All of this takes us to President Trump’s declaration. The administration alleges that there exists a national security threat at the U.S. border that requires the immediate diversion of Department of Defense Funds. According to the Brookings and Cato Institutes, evidence for that national security threat is scant at best, and evidence that the wall would address that threat is practically nonexistent. However, it’s likely those facts will matter little to the Supreme Court. Recall that Korematsu was decided on since disproved evidence and recently in Trump v. Hawaii, the court cited “public safety concerns” as reason to allow travel restrictions on six Muslim majority countries and two others, rejecting an Establishment Clause challenge despite the President’s anti-Muslim campaign rhetoric. The Roberts Court seems poised to offer a lenient interpretation of executive prerogative when it’s placed in terms of public safety and national security.

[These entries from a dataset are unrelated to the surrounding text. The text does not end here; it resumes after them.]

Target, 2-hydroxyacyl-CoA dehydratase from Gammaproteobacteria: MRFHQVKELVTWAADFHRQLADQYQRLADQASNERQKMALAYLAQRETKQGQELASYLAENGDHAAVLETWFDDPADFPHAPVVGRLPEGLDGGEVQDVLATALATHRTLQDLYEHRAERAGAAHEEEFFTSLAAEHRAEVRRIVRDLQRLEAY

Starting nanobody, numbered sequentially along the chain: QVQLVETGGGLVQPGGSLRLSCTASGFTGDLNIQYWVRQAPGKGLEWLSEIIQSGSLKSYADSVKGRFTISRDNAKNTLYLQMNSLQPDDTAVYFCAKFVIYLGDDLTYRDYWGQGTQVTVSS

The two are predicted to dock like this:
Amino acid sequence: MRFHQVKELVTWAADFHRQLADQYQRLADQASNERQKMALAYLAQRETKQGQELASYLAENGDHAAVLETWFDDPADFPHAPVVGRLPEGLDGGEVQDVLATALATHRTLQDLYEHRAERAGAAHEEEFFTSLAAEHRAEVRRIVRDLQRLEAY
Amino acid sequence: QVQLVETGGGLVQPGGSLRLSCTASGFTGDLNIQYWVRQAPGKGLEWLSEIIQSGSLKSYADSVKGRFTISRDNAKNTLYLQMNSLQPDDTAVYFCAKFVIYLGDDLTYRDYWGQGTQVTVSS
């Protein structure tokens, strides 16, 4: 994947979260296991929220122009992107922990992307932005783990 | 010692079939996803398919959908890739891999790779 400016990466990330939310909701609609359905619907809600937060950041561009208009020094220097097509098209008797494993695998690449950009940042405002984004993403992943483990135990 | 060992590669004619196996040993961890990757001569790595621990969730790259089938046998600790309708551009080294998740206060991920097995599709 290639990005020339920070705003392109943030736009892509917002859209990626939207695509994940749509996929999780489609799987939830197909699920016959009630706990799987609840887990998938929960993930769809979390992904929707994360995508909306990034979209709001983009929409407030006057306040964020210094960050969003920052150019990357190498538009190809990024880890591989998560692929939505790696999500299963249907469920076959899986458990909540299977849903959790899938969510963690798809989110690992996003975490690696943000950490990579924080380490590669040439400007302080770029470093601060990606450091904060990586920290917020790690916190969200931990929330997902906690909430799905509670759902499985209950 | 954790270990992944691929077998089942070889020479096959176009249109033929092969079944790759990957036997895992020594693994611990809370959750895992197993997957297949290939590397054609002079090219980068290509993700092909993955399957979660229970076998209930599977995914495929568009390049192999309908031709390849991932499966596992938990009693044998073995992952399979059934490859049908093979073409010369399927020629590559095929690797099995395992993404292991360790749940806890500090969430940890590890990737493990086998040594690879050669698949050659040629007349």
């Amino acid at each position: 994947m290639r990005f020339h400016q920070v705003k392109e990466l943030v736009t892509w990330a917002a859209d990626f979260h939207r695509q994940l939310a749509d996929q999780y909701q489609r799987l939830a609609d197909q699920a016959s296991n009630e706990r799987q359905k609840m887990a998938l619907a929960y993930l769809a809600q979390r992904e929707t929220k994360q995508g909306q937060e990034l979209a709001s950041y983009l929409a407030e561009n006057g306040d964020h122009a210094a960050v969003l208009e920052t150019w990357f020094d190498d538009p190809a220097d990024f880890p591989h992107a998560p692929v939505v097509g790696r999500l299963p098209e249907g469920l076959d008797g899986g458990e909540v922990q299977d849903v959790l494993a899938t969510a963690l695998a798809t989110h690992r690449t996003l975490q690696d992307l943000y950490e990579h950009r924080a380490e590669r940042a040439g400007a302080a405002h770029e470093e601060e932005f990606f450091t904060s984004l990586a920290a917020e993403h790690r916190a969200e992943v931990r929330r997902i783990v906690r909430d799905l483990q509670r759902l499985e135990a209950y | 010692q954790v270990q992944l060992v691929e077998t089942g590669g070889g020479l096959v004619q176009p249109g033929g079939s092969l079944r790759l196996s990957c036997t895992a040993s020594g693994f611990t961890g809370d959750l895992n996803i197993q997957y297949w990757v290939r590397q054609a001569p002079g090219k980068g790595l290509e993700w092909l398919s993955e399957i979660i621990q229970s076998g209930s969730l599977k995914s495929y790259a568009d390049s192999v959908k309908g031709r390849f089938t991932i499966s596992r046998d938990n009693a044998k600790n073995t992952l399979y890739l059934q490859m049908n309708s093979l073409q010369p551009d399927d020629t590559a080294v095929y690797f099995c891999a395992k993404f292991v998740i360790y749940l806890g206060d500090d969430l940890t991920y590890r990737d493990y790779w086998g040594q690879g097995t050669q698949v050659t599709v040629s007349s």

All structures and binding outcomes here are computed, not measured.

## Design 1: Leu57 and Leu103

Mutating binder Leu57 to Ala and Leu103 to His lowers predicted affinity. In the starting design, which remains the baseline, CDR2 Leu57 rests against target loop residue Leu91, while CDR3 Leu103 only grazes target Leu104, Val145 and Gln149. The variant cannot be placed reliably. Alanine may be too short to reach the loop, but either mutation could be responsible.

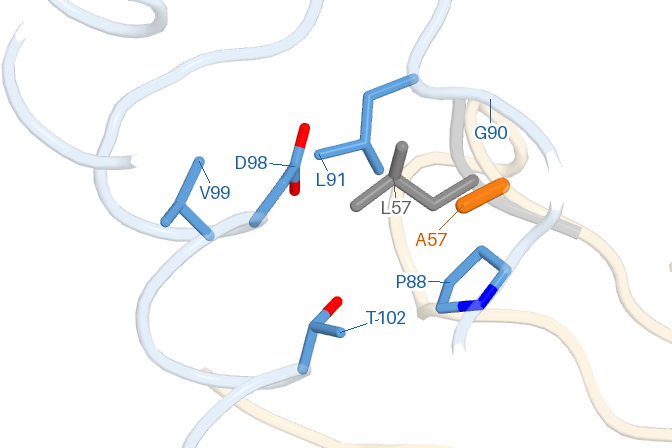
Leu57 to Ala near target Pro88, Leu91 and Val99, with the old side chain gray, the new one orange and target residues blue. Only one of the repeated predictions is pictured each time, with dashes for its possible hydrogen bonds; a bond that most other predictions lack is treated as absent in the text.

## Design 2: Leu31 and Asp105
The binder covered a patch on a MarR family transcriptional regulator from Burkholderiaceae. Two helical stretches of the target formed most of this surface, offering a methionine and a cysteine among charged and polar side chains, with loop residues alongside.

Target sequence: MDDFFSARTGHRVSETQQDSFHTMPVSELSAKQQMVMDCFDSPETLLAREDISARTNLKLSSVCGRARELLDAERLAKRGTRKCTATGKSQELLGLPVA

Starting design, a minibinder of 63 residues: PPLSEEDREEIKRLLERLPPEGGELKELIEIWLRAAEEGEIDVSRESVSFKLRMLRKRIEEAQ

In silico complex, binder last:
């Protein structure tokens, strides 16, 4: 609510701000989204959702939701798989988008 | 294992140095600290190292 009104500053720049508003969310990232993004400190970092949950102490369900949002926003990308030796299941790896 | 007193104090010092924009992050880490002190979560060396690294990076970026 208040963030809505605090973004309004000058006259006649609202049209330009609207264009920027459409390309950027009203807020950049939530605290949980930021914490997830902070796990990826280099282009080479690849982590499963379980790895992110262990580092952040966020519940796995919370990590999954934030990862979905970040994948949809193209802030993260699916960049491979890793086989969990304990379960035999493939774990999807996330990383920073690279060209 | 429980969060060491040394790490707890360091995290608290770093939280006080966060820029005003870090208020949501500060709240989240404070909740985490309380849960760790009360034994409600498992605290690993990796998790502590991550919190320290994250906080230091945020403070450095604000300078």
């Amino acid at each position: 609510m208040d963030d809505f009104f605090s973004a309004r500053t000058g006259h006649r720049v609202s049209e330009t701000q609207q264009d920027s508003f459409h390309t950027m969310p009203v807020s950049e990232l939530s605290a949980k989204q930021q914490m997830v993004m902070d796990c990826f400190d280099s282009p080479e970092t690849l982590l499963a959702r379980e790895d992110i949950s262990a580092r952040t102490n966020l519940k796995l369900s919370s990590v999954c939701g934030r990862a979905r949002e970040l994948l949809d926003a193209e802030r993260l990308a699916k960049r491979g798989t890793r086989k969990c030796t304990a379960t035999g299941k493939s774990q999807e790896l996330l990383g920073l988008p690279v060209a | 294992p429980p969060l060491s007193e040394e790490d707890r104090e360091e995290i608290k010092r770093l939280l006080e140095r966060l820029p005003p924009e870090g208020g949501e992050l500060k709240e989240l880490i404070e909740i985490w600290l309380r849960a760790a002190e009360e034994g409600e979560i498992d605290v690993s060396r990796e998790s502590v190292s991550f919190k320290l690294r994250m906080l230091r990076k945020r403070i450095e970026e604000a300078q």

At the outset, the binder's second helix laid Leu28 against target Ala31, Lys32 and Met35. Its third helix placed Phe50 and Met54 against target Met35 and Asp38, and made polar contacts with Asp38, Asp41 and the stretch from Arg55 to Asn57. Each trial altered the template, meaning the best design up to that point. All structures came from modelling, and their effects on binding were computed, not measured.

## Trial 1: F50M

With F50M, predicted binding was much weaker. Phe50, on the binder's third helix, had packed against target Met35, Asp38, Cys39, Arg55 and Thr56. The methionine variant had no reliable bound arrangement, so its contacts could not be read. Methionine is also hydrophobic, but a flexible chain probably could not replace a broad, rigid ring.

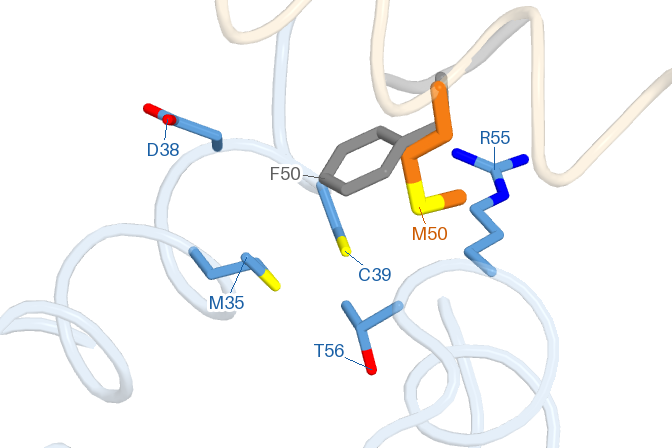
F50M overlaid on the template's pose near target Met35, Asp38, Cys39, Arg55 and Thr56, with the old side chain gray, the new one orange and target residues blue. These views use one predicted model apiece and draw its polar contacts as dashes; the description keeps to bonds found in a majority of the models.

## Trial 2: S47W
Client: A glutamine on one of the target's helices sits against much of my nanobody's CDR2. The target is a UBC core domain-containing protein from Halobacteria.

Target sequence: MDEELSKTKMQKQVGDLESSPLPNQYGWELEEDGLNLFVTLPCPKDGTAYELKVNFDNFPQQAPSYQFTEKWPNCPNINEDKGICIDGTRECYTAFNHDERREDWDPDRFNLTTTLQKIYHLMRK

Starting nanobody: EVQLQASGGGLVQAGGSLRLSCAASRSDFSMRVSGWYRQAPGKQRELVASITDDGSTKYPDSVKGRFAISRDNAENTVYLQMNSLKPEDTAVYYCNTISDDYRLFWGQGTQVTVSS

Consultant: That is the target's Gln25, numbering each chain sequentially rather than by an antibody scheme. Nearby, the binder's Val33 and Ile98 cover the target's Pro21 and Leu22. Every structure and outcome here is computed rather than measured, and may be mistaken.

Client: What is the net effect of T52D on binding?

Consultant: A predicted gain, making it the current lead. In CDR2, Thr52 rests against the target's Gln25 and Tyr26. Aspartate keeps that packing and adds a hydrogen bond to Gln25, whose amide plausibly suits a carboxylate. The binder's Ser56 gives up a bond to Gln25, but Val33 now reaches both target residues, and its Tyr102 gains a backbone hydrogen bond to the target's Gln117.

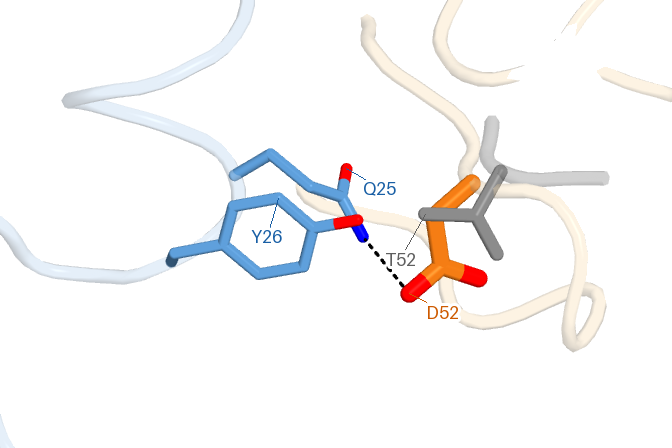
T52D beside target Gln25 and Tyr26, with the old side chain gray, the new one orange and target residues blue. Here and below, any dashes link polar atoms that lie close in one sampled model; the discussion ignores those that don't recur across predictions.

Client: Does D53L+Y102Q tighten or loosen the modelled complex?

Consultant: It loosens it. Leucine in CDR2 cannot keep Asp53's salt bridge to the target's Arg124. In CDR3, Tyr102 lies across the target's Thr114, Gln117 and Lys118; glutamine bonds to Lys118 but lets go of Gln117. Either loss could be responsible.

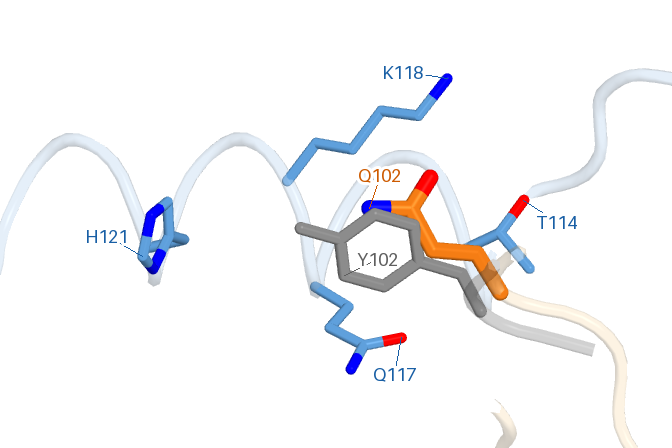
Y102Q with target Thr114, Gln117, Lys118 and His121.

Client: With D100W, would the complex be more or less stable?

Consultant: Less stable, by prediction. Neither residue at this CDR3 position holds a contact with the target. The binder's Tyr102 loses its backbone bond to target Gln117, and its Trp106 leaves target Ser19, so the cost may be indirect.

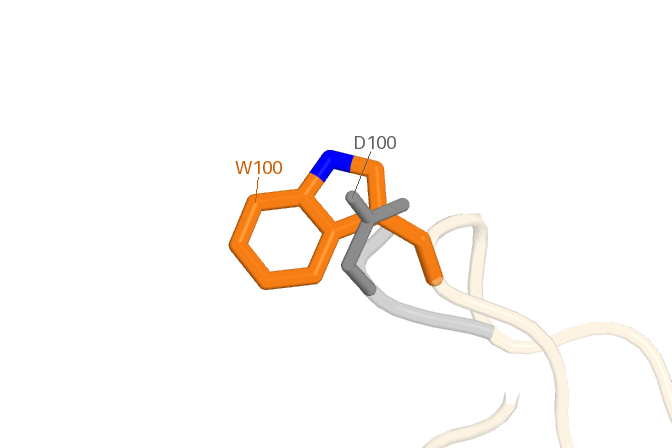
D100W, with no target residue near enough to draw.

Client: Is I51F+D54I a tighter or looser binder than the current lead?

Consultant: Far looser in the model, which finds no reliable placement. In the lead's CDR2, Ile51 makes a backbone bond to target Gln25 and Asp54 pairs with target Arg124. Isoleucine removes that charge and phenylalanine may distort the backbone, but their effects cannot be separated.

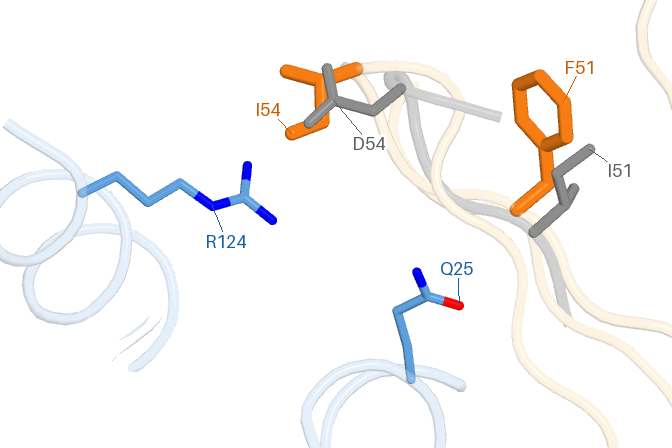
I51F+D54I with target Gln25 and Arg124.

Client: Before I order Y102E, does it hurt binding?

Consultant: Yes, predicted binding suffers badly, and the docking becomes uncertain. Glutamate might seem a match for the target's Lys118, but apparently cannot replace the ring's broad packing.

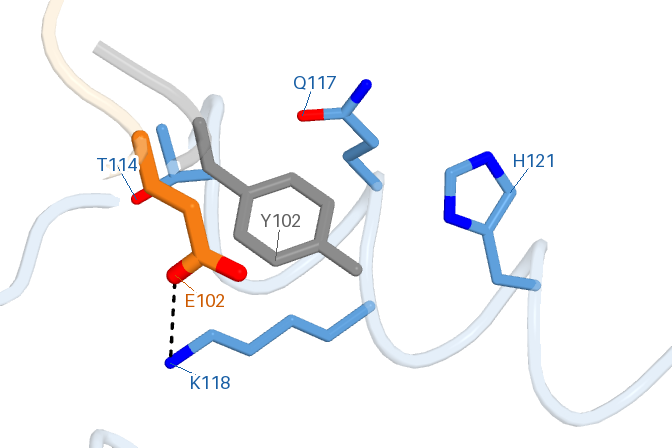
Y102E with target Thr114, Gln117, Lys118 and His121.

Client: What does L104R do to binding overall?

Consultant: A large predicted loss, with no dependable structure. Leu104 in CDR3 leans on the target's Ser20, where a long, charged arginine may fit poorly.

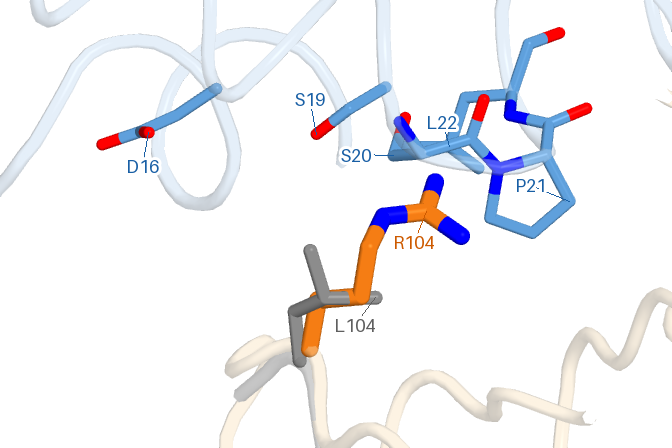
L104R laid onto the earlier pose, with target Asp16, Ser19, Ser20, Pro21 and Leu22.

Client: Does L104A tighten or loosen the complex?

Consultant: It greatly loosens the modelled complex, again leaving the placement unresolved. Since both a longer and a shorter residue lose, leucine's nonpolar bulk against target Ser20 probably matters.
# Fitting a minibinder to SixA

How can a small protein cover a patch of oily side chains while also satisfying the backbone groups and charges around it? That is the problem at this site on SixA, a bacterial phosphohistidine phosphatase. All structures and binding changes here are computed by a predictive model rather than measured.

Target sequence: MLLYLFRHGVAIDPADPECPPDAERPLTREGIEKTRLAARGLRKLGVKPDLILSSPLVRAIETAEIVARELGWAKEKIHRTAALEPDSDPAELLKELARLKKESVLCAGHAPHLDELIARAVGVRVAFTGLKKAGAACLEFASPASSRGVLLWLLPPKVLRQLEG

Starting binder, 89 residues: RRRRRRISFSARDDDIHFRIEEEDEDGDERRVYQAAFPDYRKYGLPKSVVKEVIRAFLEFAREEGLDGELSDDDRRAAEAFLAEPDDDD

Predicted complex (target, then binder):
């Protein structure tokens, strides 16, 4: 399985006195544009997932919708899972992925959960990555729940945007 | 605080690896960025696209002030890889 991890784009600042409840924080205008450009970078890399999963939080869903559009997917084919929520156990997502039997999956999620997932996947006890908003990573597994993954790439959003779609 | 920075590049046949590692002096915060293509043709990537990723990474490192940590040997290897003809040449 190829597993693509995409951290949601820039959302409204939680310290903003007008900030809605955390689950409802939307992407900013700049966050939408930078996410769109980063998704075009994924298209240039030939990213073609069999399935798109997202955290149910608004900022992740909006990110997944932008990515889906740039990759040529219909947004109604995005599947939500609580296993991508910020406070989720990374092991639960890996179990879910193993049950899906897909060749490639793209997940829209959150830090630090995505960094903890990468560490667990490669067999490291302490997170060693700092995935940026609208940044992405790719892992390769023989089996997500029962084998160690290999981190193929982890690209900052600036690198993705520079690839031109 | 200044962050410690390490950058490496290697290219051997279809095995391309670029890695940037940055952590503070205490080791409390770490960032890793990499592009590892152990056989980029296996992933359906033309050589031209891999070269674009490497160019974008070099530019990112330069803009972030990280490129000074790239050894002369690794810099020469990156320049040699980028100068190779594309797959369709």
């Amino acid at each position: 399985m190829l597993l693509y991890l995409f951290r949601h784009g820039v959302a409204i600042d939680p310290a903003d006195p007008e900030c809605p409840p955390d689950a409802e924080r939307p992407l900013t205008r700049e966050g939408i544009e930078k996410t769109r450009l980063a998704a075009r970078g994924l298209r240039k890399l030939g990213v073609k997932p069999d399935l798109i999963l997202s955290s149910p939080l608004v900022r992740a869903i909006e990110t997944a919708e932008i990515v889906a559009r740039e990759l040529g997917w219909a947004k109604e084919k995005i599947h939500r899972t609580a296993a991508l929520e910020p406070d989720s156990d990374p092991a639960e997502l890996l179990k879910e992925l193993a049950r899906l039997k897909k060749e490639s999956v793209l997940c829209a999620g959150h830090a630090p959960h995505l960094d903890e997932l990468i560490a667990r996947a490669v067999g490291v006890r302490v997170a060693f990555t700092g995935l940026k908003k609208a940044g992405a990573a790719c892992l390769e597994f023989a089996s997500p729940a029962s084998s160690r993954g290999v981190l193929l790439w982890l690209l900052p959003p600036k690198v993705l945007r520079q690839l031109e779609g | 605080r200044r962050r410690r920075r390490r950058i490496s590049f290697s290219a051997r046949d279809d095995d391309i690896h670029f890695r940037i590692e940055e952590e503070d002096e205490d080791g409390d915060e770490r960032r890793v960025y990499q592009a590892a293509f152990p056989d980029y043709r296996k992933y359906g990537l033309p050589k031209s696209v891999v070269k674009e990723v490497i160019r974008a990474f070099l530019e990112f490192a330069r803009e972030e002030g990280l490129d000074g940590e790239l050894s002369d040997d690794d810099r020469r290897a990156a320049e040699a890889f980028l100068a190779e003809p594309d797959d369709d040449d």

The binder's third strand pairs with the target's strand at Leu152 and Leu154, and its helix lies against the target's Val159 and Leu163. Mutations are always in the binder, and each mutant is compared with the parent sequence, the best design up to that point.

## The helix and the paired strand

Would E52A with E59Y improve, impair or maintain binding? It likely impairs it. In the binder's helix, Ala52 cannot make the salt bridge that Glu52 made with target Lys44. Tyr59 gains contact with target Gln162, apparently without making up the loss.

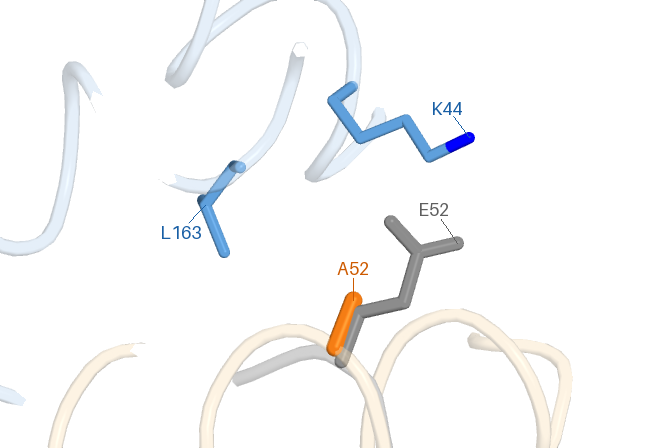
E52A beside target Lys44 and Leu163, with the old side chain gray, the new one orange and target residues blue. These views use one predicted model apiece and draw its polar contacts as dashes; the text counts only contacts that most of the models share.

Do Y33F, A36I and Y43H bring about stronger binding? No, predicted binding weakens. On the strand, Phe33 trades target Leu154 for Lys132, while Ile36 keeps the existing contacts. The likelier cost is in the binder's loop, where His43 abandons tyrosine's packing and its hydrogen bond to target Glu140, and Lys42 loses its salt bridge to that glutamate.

If the court is ready to accept broad interpretations of executive privilege, then why is Trump’s most recent declaration on contentious legal footing? Unlike the executive actions of Jefferson or Lincoln or past cases like Korematsu, Trump’s recent declaration exists in the legal sphere of Youngstown and may be subject to Jackson’s Congressional test. It remains to be seen how the Roberts Court might rule, but if it embraces Youngstown, assessing Trump’s declaration in relation to congressional approval will be central to the decision. Therefore, how Congress acts in the coming weeks is vital. House Democrats already plan to take up legislation blocking the declaration and several Republican Senators have voiced concern. Both parties staunchly opposed the emergency declaration to begin with, and if both chambers pass legislation blocking the declaration and force a veto, the President will be acting in explicit contradiction to the wishes of the Congress. Such a move would “fluctuate” the powers of the President and in the eyes of the court, he’d be acting out of the “zone of twilight” and at the “lowest ebb of his power.”